-- Problem --
Nothing but a number belongs in the answer: how many lines of the records below contain the string "this".

# # #

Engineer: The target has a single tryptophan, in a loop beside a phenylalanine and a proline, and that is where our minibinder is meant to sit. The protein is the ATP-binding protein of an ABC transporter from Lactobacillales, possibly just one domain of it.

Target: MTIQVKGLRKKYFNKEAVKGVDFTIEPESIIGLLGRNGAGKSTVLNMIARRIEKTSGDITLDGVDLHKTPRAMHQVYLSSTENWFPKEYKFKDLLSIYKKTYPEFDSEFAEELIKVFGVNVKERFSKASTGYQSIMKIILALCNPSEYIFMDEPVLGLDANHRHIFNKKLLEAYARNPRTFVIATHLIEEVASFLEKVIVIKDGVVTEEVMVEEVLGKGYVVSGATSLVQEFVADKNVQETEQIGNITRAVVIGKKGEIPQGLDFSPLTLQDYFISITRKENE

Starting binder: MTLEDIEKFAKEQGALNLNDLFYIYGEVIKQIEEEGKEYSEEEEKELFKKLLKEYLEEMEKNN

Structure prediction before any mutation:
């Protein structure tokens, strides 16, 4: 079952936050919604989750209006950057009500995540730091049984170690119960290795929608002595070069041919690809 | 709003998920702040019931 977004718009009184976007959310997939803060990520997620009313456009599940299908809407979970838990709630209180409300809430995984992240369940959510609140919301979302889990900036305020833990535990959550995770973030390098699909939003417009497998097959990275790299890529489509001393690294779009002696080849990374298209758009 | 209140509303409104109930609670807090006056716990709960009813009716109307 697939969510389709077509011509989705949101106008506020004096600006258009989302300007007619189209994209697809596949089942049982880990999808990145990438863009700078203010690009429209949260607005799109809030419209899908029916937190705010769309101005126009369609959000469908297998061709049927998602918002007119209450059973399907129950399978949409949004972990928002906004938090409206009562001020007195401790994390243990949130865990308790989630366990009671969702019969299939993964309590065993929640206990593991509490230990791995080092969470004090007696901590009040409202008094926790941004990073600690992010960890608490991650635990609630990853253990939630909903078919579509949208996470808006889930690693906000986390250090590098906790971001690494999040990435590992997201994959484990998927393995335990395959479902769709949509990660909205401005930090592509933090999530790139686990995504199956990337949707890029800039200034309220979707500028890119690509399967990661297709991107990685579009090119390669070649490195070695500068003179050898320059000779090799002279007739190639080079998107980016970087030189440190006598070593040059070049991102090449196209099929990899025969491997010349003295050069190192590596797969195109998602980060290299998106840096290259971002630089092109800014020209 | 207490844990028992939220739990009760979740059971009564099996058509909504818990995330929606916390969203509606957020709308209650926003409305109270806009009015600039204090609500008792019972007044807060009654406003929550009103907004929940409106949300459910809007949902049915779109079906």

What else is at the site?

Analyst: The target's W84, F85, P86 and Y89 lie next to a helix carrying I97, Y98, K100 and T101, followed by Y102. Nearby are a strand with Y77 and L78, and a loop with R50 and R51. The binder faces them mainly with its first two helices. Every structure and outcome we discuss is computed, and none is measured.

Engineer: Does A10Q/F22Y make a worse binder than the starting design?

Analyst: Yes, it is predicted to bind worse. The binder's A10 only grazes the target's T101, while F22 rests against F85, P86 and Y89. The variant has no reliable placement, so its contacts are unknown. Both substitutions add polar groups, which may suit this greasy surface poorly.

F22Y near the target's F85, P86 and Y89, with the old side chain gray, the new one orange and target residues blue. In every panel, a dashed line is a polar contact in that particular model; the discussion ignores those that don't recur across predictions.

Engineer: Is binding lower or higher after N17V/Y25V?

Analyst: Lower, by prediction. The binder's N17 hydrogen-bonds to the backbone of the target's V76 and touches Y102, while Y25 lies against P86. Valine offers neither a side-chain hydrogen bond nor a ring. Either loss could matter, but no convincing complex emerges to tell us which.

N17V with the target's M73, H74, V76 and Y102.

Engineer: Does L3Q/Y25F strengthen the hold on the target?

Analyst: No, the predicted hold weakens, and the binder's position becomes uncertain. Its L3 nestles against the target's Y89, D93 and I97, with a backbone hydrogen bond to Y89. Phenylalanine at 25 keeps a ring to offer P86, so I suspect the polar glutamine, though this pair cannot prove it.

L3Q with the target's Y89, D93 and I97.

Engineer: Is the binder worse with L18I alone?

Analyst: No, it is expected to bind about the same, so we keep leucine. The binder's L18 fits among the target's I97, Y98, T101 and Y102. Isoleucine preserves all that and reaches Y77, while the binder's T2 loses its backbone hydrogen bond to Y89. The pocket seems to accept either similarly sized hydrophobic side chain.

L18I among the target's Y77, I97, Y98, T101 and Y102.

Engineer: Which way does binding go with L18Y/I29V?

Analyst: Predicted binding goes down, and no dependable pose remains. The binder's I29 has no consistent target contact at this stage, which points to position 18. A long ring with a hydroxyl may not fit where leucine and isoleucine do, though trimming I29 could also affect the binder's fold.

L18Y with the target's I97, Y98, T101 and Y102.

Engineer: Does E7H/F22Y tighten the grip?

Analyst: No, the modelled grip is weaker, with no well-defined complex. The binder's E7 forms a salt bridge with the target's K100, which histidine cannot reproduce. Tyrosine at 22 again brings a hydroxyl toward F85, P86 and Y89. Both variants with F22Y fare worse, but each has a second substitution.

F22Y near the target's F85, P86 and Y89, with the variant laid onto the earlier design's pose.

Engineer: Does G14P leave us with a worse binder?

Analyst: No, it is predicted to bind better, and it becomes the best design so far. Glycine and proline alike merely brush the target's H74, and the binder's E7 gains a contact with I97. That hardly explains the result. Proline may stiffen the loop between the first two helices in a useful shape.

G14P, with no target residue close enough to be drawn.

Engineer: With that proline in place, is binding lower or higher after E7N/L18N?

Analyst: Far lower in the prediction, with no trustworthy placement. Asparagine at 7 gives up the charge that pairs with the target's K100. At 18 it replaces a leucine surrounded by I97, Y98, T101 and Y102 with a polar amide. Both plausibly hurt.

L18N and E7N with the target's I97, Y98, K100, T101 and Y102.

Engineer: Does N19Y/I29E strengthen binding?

# # #

-- Exercise answer --
3